TASK INSTRUCTIONS: All lines below containing the string "measured" are to be copied.

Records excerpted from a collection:
++++++++

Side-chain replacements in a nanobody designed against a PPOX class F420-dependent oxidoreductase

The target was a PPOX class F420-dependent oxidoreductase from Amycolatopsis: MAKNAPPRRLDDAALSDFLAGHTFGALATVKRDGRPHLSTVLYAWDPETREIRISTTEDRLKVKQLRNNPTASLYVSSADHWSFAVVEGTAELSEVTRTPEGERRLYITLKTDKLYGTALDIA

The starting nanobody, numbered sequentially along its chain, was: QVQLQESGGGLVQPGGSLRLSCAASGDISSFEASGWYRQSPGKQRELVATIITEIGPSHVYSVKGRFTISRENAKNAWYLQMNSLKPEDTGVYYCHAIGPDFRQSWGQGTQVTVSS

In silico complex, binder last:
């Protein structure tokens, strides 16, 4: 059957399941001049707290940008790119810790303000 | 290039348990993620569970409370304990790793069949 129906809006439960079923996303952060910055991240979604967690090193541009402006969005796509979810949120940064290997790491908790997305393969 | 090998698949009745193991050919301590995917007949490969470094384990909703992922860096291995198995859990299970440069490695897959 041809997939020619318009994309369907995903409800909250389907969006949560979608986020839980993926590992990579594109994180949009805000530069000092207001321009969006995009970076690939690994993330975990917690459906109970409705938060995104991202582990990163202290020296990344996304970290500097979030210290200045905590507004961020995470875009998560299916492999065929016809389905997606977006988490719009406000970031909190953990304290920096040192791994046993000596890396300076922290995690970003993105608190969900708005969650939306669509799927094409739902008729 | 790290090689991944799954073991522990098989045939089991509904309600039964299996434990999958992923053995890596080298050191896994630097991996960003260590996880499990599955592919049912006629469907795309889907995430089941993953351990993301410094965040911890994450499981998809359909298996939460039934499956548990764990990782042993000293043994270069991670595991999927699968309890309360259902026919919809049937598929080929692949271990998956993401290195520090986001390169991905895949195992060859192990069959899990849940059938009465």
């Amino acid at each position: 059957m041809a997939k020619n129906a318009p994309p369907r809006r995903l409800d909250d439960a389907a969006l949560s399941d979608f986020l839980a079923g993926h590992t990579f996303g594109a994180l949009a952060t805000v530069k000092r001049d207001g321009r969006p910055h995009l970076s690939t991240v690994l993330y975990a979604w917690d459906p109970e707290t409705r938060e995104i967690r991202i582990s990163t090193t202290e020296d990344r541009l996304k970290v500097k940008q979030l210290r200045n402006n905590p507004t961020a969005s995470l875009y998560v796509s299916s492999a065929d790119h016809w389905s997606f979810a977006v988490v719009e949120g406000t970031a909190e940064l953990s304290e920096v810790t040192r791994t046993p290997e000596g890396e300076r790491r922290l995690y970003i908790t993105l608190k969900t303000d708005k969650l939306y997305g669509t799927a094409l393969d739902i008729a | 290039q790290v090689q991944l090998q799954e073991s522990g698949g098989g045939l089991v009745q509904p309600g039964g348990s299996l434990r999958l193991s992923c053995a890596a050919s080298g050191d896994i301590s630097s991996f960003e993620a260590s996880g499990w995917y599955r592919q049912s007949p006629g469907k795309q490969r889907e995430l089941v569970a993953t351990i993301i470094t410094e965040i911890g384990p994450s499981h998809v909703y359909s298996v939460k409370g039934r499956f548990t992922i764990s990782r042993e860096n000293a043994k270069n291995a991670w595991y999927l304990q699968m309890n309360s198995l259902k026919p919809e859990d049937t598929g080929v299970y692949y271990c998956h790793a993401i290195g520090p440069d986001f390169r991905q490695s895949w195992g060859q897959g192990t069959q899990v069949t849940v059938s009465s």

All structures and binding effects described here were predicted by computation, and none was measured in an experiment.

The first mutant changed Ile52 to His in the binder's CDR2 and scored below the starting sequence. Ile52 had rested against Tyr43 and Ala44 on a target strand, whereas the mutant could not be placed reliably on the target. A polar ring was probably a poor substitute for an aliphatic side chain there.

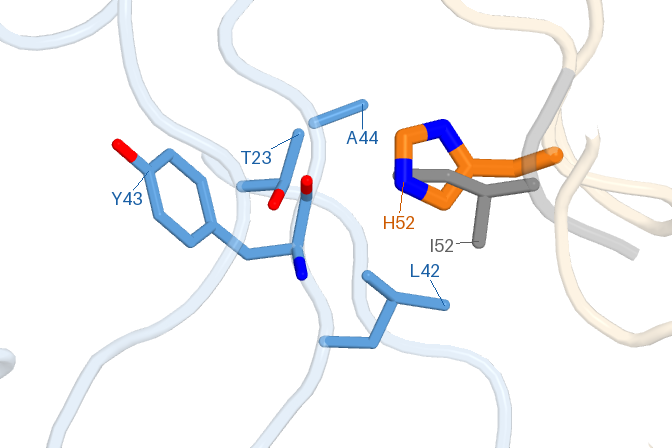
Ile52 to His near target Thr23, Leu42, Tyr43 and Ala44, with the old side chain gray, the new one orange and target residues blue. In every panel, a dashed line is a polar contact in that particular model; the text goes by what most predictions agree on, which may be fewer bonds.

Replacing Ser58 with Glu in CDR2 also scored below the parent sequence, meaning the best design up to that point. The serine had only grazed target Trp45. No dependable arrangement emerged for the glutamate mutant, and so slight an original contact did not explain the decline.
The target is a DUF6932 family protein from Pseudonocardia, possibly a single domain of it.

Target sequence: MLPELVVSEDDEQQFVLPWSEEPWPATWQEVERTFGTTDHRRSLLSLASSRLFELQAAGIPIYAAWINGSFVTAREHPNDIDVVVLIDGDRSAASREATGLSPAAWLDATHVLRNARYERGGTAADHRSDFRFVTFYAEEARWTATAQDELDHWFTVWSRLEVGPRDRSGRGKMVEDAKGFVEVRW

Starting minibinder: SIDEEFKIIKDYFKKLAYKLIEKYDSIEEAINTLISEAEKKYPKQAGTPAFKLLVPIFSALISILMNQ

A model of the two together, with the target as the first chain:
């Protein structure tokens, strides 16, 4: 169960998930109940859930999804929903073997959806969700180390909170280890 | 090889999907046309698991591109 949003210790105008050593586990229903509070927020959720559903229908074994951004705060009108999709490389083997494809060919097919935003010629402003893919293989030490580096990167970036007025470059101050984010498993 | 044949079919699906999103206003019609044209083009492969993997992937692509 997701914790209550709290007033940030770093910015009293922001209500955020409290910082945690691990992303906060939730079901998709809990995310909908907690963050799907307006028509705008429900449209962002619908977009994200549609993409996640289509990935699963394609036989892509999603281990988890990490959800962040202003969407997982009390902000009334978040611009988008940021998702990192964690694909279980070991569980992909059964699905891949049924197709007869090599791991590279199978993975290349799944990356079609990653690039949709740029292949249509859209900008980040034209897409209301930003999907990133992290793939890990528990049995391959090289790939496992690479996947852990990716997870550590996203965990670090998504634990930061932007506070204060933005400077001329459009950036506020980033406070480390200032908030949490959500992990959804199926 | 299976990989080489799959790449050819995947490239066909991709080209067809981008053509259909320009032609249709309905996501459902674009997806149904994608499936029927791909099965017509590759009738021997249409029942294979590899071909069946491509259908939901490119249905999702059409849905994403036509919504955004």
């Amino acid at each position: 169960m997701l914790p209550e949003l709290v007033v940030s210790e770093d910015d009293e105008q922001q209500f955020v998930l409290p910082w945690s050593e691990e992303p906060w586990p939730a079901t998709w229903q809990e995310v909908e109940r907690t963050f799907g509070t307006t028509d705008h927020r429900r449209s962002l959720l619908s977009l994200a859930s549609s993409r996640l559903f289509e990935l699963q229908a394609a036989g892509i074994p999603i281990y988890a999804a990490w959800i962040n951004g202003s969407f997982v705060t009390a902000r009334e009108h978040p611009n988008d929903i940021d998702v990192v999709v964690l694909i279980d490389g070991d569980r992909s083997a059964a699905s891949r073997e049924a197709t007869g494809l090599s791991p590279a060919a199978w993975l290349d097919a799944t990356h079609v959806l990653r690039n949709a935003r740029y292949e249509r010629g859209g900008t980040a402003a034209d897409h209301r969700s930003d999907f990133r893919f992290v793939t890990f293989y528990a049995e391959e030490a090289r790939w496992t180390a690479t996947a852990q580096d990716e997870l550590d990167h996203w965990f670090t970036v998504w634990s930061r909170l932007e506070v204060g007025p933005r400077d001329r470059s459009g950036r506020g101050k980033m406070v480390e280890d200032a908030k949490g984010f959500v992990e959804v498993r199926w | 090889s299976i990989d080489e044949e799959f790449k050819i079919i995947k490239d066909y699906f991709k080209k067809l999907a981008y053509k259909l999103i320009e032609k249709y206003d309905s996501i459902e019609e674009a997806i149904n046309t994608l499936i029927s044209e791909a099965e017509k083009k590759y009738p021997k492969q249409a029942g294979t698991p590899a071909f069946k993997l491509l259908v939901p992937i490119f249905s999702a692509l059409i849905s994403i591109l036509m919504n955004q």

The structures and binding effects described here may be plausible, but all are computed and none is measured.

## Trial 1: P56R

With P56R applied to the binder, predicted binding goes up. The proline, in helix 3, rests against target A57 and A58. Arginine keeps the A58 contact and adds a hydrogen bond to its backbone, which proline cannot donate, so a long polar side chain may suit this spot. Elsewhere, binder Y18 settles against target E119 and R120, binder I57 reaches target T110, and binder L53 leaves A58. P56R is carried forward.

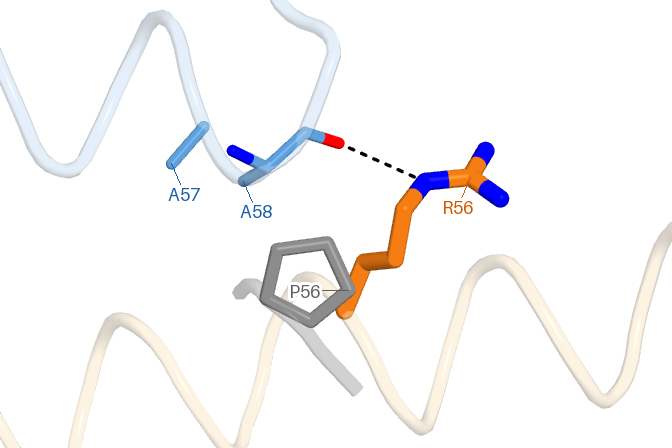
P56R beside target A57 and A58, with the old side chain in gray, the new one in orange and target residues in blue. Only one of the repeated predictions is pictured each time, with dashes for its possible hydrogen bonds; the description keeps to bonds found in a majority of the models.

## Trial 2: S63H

++++++++

FINAL ANSWER:
All structures and binding effects described here were predicted by computation, and none was measured in an experiment.
The structures and binding effects described here may be plausible, but all are computed and none is measured.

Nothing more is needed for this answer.